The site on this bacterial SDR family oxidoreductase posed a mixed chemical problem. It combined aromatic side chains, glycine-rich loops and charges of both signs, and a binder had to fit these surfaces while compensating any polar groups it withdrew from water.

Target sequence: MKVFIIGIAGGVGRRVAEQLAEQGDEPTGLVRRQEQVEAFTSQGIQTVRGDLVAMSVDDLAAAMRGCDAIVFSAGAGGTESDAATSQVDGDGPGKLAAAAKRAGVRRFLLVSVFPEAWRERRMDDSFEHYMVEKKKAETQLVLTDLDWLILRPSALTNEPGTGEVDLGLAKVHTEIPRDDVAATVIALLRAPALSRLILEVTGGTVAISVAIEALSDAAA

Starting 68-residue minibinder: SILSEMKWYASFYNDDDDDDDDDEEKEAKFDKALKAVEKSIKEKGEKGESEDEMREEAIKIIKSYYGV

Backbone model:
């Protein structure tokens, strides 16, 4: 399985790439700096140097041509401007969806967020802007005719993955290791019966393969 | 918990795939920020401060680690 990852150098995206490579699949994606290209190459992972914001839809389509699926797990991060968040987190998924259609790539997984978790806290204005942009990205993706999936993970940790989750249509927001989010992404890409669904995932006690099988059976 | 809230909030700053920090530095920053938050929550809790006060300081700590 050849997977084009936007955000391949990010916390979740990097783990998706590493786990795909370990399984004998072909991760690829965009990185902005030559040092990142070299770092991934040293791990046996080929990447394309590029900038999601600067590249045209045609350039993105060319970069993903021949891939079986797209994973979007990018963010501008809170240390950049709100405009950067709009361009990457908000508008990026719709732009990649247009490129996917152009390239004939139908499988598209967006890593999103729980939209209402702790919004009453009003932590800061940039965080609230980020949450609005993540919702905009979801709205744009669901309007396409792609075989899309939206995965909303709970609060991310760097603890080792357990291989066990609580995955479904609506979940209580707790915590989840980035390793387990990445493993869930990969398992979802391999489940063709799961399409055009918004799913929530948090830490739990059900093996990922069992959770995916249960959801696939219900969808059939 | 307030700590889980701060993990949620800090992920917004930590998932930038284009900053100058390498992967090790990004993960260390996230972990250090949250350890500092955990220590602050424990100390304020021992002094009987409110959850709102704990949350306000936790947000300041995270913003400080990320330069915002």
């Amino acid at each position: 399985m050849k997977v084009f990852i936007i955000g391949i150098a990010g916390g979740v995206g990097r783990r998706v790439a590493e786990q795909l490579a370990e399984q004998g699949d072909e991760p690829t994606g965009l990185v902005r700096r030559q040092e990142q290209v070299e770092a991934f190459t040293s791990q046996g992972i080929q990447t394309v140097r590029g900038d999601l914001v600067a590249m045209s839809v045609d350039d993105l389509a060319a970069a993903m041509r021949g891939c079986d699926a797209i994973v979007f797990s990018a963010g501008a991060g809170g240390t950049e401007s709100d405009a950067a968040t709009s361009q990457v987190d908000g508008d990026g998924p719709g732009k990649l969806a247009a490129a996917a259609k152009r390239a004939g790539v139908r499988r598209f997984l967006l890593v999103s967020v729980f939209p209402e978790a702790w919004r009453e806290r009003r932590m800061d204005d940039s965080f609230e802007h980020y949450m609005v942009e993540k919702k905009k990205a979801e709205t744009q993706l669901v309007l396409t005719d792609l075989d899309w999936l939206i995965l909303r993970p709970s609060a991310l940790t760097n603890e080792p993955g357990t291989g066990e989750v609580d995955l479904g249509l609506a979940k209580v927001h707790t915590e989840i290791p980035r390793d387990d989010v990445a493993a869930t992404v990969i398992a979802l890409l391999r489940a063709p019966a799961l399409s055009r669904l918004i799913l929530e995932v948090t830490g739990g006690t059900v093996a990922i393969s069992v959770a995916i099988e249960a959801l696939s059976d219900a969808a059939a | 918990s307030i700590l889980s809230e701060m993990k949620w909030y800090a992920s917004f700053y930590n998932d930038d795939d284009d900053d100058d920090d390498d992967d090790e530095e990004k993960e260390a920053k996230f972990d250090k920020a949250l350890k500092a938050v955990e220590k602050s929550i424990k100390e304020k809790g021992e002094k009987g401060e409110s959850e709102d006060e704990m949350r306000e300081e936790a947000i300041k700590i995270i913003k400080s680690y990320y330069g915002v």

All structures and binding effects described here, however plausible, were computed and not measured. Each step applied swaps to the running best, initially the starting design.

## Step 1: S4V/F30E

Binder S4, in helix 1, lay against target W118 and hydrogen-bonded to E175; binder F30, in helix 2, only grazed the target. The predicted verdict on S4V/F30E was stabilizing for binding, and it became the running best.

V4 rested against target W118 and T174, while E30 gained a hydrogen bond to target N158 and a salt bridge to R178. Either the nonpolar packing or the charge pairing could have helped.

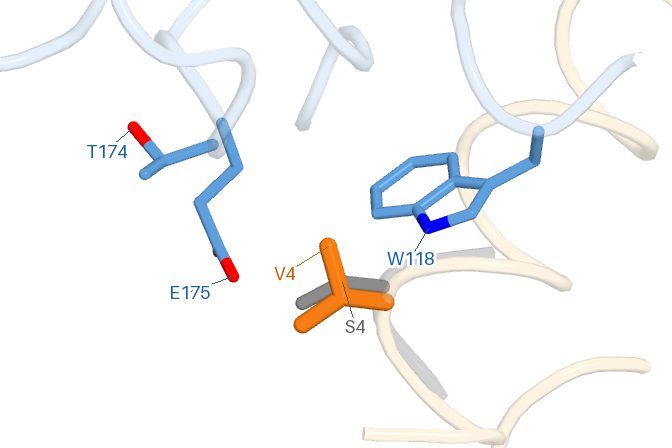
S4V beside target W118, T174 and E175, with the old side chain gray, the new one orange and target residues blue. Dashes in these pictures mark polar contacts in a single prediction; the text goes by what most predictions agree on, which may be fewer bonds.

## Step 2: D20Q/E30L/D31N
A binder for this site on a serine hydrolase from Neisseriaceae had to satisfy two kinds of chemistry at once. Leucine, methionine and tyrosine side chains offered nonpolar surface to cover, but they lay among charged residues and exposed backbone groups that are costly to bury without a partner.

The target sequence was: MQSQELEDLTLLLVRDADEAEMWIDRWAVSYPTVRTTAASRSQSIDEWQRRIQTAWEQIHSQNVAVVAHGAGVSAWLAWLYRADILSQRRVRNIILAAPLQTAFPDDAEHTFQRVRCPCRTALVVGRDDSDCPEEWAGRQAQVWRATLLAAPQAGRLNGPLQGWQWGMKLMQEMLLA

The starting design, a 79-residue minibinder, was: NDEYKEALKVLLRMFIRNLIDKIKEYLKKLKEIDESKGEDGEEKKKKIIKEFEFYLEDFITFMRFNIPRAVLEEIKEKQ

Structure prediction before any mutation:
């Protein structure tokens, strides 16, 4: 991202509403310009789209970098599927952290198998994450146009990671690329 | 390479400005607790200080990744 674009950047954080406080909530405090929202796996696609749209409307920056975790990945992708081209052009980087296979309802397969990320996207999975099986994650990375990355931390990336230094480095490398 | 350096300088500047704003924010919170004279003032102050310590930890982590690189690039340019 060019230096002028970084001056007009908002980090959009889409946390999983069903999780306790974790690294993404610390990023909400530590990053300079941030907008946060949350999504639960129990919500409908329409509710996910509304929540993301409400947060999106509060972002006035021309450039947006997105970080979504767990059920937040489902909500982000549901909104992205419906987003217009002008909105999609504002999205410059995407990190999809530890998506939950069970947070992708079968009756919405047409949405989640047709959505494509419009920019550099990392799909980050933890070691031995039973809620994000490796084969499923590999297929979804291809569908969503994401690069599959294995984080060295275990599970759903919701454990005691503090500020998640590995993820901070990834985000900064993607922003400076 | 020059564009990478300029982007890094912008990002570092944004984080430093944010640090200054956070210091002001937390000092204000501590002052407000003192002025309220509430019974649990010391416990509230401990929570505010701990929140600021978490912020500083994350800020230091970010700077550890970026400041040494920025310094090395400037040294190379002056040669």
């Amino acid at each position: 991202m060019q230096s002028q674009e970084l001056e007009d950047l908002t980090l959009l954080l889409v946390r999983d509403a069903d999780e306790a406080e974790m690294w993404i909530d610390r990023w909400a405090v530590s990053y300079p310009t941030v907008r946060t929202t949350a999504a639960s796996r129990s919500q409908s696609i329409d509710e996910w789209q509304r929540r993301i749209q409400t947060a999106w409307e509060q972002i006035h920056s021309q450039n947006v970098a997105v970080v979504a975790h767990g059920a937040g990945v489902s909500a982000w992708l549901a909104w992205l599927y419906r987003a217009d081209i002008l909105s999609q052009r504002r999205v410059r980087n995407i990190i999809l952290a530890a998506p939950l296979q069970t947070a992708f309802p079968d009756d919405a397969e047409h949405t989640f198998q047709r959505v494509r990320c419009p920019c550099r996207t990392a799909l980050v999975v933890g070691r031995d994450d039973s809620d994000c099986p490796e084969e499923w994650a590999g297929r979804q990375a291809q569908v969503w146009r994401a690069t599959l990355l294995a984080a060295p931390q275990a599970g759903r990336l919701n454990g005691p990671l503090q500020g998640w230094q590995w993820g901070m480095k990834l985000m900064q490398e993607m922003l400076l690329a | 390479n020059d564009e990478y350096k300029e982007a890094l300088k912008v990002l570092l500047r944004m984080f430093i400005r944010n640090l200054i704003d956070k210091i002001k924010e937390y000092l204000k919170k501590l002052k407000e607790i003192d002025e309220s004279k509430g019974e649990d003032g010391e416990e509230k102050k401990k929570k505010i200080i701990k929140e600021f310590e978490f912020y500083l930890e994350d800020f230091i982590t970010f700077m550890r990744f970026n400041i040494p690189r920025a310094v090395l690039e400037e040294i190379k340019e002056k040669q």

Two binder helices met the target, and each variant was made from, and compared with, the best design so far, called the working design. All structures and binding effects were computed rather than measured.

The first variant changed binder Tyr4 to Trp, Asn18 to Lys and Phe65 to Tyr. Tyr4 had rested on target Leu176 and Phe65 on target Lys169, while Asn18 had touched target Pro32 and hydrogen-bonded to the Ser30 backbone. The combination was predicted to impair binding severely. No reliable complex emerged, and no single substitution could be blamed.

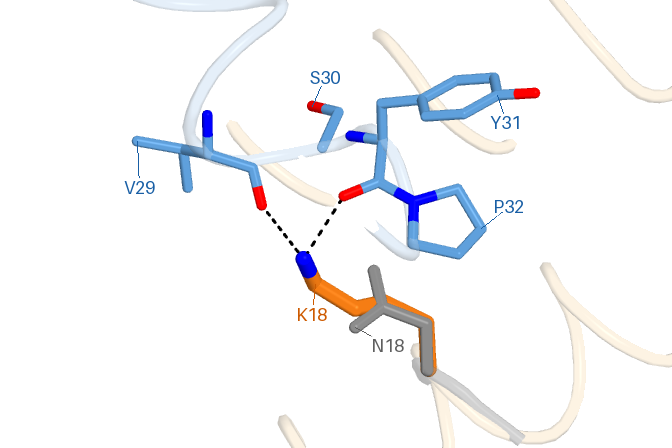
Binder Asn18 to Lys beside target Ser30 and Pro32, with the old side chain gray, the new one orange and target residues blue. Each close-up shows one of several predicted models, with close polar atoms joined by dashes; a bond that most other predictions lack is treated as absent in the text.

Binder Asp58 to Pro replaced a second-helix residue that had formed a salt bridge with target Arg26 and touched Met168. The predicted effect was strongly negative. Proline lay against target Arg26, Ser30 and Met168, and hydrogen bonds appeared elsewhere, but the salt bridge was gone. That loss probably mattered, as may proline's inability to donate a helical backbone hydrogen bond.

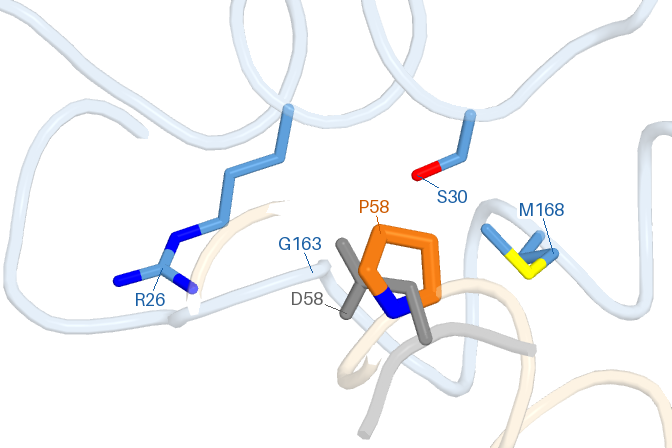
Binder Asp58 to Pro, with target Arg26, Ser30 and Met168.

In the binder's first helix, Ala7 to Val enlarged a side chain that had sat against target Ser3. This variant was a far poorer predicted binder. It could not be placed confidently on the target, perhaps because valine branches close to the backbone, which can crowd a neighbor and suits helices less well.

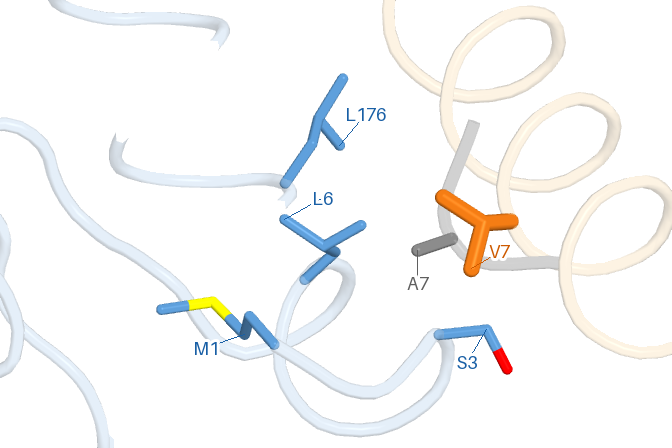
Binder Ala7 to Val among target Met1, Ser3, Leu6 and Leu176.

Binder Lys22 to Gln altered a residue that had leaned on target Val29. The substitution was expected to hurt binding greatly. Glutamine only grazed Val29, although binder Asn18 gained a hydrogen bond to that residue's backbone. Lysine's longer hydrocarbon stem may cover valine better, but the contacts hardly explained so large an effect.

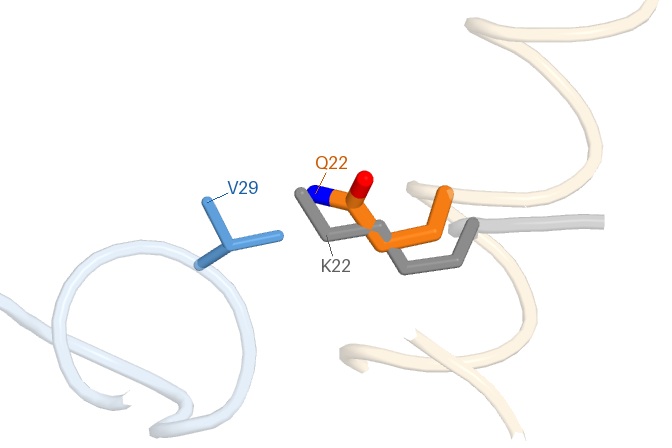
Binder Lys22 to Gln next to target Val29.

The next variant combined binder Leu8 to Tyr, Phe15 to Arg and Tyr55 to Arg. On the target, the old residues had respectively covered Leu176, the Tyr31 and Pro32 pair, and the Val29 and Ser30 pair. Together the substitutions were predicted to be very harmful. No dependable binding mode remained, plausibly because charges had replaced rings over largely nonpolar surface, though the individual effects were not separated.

----------

▶ Work instruction
Word for word, restate the lines above from the one with "Binder S4, in" through the one with "Structure prediction before", keeping both ends and dropping the pictures.

▶ Worked solution
Binder S4, in helix 1, lay against target W118 and hydrogen-bonded to E175; binder F30, in helix 2, only grazed the target. The predicted verdict on S4V/F30E was stabilizing for binding, and it became the running best.

V4 rested against target W118 and T174, while E30 gained a hydrogen bond to target N158 and a salt bridge to R178. Either the nonpolar packing or the charge pairing could have helped.

S4V beside target W118, T174 and E175, with the old side chain gray, the new one orange and target residues blue. Dashes in these pictures mark polar contacts in a single prediction; the text goes by what most predictions agree on, which may be fewer bonds.

## Step 2: D20Q/E30L/D31N
A binder for this site on a serine hydrolase from Neisseriaceae had to satisfy two kinds of chemistry at once. Leucine, methionine and tyrosine side chains offered nonpolar surface to cover, but they lay among charged residues and exposed backbone groups that are costly to bury without a partner.

The target sequence was: MQSQELEDLTLLLVRDADEAEMWIDRWAVSYPTVRTTAASRSQSIDEWQRRIQTAWEQIHSQNVAVVAHGAGVSAWLAWLYRADILSQRRVRNIILAAPLQTAFPDDAEHTFQRVRCPCRTALVVGRDDSDCPEEWAGRQAQVWRATLLAAPQAGRLNGPLQGWQWGMKLMQEMLLA

The starting design, a 79-residue minibinder, was: NDEYKEALKVLLRMFIRNLIDKIKEYLKKLKEIDESKGEDGEEKKKKIIKEFEFYLEDFITFMRFNIPRAVLEEIKEKQ

Structure prediction before any mutation:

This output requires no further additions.